Scan the data below for the string "with". Copy every line where it appears.

** Opening Data extracts block **

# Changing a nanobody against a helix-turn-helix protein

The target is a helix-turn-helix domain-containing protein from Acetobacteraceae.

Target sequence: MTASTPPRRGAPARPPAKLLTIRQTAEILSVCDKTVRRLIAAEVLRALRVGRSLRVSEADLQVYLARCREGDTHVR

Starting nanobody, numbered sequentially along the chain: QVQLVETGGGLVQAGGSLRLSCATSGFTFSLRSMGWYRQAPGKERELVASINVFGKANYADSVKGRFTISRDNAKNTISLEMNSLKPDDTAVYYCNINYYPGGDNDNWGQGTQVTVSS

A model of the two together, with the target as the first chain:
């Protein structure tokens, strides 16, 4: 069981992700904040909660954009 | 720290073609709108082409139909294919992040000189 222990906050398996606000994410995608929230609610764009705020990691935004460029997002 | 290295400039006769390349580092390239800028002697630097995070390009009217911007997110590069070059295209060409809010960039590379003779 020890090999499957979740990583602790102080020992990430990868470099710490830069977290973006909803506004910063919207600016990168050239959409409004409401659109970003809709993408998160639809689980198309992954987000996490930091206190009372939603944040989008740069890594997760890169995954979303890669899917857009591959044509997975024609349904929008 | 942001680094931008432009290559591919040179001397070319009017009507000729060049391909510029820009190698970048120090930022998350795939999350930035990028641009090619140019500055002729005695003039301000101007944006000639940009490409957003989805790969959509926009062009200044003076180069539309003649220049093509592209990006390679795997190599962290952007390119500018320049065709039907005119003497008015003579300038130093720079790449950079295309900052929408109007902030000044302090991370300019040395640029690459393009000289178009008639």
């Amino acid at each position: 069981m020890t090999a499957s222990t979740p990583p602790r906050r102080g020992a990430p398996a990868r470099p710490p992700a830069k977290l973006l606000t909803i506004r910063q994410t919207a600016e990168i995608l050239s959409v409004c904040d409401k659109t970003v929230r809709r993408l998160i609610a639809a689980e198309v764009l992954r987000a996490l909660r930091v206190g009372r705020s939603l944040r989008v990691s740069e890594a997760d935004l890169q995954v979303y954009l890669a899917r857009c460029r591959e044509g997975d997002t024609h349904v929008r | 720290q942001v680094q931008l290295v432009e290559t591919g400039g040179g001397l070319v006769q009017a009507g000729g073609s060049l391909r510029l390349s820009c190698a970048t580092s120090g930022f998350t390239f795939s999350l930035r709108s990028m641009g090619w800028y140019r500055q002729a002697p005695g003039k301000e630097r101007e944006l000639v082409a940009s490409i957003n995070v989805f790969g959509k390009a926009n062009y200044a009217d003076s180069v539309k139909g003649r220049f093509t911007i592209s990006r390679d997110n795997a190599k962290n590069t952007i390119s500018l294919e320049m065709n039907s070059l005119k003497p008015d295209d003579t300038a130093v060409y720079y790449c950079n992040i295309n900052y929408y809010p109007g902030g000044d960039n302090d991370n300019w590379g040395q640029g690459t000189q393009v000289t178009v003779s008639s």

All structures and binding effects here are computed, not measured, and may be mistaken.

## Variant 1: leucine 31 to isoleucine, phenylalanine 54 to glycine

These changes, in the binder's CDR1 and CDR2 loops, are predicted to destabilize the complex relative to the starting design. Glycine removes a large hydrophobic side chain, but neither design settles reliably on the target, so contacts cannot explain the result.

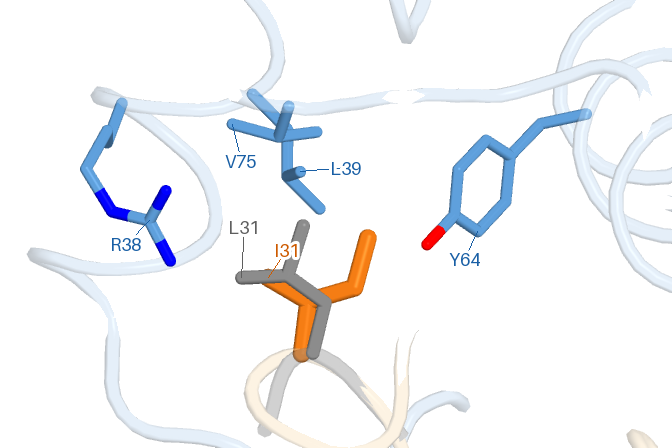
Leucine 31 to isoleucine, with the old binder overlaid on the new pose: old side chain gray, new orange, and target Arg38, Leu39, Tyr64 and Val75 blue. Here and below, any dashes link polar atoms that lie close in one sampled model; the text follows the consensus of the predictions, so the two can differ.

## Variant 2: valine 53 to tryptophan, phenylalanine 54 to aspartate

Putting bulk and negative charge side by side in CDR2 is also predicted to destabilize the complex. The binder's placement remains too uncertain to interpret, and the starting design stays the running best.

** Closing Data extracts block **

→ Problem solution:
A model of the two together, with the target as the first chain:
Leucine 31 to isoleucine, with the old binder overlaid on the new pose: old side chain gray, new orange, and target Arg38, Leu39, Tyr64 and Val75 blue. Here and below, any dashes link polar atoms that lie close in one sampled model; the text follows the consensus of the predictions, so the two can differ.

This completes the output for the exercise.